BEGIN Source material

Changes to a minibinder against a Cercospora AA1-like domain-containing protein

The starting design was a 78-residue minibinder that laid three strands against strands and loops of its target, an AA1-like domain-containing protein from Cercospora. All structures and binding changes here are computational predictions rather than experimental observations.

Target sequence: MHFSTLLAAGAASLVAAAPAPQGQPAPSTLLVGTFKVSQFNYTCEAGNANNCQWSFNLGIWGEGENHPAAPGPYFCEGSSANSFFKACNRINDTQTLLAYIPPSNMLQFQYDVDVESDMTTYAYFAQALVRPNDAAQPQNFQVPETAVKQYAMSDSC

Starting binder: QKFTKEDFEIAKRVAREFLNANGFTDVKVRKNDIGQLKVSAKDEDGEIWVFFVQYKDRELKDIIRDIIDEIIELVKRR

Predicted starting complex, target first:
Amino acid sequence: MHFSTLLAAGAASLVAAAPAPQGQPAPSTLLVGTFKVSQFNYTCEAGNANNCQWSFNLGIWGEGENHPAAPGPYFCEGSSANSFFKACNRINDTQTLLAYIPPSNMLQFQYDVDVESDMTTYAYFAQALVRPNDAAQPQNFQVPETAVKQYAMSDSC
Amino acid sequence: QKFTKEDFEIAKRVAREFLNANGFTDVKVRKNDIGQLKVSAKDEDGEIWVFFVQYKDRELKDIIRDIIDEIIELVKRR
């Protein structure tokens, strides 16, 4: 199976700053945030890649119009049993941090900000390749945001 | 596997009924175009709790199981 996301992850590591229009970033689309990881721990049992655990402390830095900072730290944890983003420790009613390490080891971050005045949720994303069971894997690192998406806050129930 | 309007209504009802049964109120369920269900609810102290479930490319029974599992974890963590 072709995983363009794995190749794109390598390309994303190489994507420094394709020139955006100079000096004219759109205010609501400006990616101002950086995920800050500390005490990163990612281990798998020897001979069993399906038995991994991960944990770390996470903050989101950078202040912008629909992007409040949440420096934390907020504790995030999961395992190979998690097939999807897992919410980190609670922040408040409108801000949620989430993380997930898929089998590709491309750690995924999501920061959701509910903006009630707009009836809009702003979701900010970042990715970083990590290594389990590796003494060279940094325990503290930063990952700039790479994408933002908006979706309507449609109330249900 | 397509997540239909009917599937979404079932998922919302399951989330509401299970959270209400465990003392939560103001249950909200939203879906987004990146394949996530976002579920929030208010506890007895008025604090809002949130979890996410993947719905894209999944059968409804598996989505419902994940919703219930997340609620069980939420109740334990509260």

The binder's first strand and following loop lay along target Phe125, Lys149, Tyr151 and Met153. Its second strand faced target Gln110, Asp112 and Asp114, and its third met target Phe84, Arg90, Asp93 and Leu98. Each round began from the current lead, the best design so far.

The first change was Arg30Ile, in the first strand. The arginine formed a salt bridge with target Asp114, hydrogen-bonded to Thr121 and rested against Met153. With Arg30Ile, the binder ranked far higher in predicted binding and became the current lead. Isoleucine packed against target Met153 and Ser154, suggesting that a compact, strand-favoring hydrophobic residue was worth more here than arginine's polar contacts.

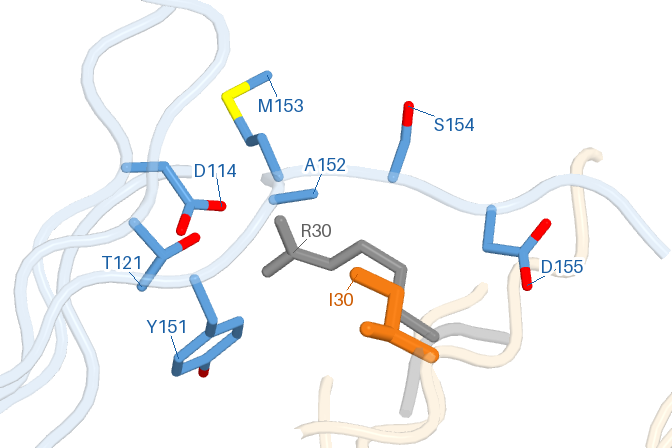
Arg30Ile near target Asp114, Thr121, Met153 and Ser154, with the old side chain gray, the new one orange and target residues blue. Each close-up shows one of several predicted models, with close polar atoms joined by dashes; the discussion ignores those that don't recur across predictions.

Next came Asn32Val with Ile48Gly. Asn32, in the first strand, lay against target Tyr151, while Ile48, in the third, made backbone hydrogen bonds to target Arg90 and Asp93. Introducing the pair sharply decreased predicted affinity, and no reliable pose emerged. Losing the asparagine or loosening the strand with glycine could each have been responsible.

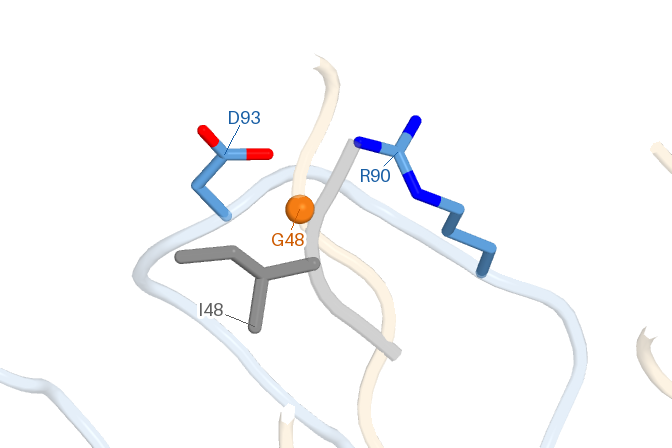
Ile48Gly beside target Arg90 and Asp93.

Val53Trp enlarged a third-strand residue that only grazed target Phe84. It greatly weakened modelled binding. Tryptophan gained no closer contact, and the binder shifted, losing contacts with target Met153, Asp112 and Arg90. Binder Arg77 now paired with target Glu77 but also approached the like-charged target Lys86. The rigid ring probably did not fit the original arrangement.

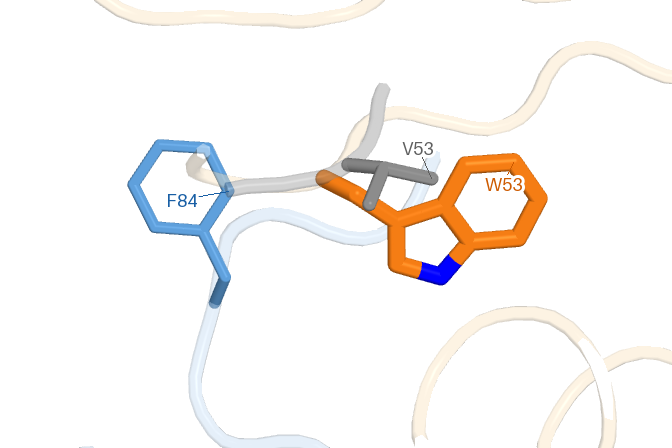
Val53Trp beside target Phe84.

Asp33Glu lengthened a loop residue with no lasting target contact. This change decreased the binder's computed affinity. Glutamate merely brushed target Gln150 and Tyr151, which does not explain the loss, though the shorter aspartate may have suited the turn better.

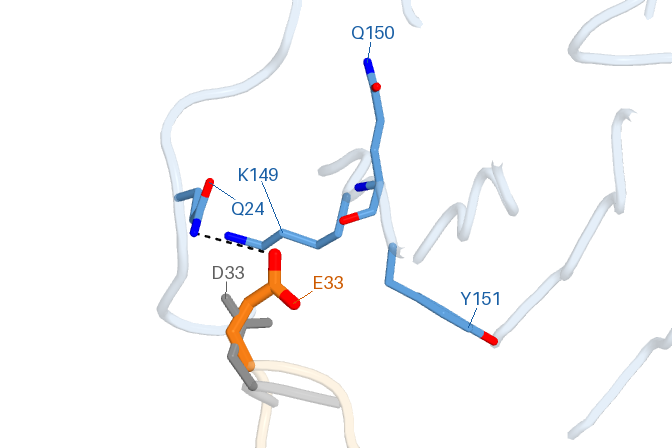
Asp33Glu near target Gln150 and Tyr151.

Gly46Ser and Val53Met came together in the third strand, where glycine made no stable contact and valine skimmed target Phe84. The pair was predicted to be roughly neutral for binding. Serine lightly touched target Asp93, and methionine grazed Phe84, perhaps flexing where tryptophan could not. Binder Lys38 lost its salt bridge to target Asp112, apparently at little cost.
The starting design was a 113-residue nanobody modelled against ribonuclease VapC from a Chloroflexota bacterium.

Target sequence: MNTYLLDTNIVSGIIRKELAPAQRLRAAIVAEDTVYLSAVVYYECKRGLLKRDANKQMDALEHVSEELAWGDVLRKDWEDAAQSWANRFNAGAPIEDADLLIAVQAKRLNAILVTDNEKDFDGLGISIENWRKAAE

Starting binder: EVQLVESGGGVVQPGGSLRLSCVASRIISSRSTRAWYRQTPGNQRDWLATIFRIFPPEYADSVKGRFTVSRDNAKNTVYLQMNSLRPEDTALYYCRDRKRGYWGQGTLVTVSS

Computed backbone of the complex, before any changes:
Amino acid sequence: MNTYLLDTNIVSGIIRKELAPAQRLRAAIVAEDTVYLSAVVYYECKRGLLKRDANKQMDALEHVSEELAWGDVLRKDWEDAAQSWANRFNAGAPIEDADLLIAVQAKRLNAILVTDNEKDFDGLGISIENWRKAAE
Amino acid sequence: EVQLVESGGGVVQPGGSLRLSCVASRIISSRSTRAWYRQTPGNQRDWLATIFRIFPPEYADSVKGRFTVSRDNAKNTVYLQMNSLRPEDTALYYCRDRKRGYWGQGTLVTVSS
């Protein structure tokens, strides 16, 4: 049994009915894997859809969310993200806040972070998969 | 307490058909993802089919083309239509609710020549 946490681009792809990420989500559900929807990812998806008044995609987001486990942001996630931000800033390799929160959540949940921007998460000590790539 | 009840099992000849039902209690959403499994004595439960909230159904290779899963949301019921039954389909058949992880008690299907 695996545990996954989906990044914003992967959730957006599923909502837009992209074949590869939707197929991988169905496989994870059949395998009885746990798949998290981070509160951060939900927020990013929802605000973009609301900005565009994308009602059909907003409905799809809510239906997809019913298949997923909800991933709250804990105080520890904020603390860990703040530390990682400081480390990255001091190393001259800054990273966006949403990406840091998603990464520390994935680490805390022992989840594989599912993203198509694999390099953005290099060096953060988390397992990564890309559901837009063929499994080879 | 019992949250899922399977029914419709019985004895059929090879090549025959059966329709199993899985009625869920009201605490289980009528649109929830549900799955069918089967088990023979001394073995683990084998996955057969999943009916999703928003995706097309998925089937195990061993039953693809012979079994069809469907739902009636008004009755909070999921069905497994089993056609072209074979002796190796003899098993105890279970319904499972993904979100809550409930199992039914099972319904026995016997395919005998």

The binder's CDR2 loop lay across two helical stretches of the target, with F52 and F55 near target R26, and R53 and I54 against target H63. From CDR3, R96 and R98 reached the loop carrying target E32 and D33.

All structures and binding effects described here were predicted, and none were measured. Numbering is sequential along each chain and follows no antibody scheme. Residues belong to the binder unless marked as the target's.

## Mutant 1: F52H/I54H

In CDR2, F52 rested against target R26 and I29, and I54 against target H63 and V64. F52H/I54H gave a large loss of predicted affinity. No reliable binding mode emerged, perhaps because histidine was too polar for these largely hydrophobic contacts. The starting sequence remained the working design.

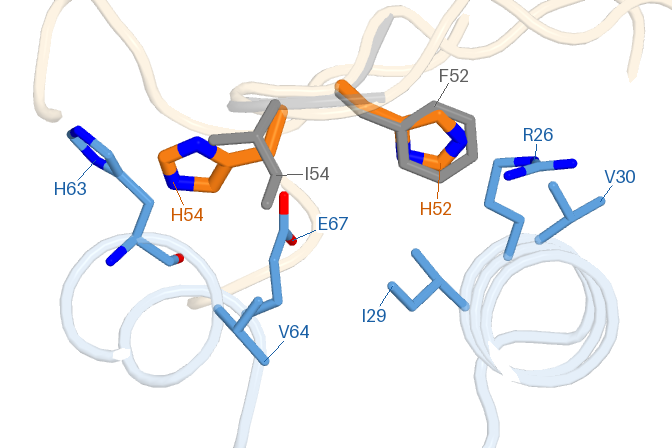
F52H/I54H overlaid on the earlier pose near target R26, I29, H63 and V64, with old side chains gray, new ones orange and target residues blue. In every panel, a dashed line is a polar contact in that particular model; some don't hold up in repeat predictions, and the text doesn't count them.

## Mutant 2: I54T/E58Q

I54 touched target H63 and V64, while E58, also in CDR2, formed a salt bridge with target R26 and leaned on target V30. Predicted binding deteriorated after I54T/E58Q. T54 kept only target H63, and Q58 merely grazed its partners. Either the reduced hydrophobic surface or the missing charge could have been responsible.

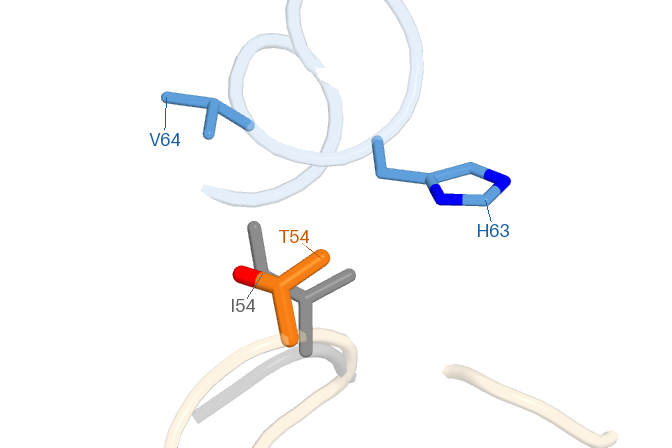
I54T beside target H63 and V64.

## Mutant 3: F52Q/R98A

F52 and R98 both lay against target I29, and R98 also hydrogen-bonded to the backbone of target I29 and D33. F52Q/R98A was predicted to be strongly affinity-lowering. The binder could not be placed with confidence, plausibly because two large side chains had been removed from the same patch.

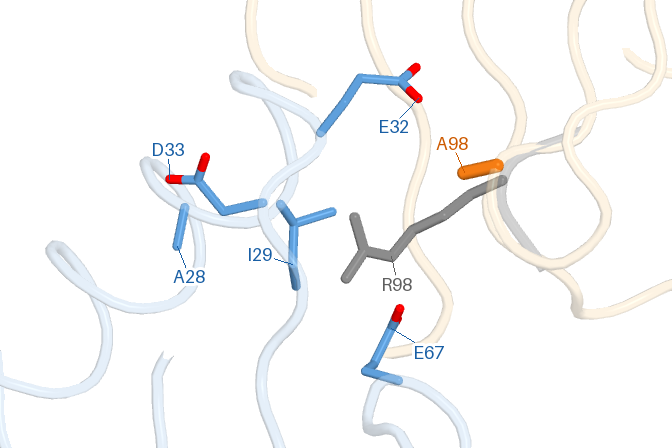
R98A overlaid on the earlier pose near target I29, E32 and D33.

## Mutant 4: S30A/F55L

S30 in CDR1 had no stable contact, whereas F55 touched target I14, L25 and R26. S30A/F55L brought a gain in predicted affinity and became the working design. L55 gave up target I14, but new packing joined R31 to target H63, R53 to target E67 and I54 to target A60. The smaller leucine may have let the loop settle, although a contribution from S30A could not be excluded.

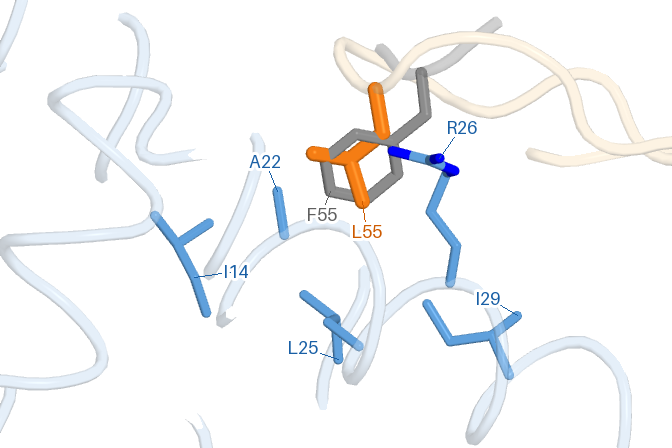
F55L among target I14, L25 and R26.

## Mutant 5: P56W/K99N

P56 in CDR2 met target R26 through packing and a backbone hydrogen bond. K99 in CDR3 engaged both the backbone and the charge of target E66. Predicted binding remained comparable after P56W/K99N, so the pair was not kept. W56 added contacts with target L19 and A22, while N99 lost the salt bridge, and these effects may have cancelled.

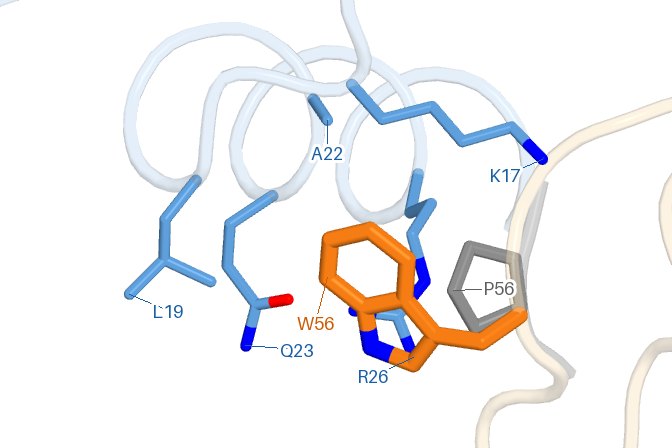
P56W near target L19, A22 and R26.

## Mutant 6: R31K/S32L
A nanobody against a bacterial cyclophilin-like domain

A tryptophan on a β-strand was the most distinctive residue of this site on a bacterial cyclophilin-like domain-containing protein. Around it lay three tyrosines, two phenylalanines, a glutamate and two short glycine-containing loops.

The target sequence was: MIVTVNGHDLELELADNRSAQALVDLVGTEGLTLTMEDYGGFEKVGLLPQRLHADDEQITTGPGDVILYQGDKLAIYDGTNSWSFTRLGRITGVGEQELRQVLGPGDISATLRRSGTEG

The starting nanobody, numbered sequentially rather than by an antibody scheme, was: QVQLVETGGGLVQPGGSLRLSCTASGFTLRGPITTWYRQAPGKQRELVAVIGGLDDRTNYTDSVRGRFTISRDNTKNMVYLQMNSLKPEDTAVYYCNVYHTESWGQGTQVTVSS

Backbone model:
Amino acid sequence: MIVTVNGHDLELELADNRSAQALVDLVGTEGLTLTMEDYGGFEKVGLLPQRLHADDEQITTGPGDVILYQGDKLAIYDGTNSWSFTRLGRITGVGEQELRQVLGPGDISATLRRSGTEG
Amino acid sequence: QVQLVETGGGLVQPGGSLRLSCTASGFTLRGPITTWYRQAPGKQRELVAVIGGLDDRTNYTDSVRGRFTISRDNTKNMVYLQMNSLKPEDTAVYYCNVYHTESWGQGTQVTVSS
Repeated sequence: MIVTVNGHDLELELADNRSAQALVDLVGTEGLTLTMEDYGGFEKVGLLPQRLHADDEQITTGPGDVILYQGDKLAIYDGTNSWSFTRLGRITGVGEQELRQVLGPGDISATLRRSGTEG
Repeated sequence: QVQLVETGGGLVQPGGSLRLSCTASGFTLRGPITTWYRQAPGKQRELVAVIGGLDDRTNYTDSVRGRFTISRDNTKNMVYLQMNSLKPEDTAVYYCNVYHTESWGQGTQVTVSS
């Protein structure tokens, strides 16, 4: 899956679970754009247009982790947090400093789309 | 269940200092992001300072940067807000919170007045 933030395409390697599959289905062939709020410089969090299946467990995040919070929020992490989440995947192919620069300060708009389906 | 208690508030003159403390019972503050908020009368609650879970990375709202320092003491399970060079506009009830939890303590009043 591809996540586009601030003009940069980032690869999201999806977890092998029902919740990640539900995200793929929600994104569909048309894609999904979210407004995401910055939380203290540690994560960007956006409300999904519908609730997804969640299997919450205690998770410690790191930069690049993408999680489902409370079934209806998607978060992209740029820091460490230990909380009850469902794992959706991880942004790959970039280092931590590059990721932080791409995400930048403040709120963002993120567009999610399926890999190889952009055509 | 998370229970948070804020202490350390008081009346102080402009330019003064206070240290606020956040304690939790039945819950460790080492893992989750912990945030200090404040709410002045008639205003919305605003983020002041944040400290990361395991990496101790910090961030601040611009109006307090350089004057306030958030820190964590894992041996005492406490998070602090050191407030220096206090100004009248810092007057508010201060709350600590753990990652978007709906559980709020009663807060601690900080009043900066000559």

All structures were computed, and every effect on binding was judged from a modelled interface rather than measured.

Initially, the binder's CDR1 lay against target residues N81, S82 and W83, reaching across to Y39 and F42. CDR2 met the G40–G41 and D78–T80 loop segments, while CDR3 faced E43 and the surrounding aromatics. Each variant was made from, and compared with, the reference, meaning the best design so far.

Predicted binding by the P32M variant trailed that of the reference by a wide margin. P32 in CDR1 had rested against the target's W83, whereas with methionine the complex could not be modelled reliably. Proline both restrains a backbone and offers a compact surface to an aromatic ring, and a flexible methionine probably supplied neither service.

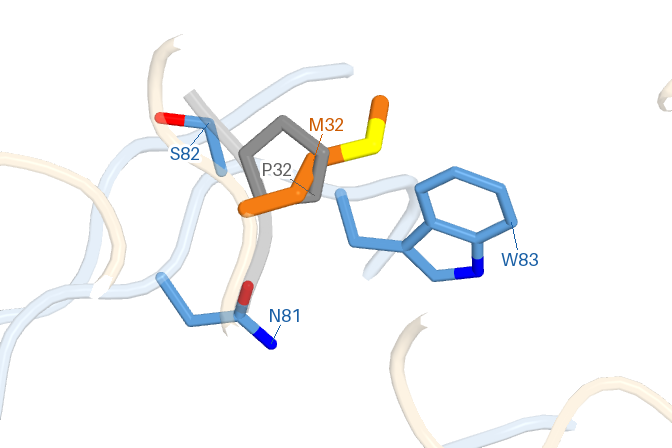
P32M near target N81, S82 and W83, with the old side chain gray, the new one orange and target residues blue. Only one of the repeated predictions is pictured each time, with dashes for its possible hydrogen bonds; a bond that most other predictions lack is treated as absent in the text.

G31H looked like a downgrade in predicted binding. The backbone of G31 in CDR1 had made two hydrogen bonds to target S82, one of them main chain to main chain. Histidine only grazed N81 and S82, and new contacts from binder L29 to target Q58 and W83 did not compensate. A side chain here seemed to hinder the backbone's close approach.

END Source material

▶ **What you have to do**
Tally the lines of the material in which the string "remained" appears. Give the tally and nothing else.

▶ **Output below**
2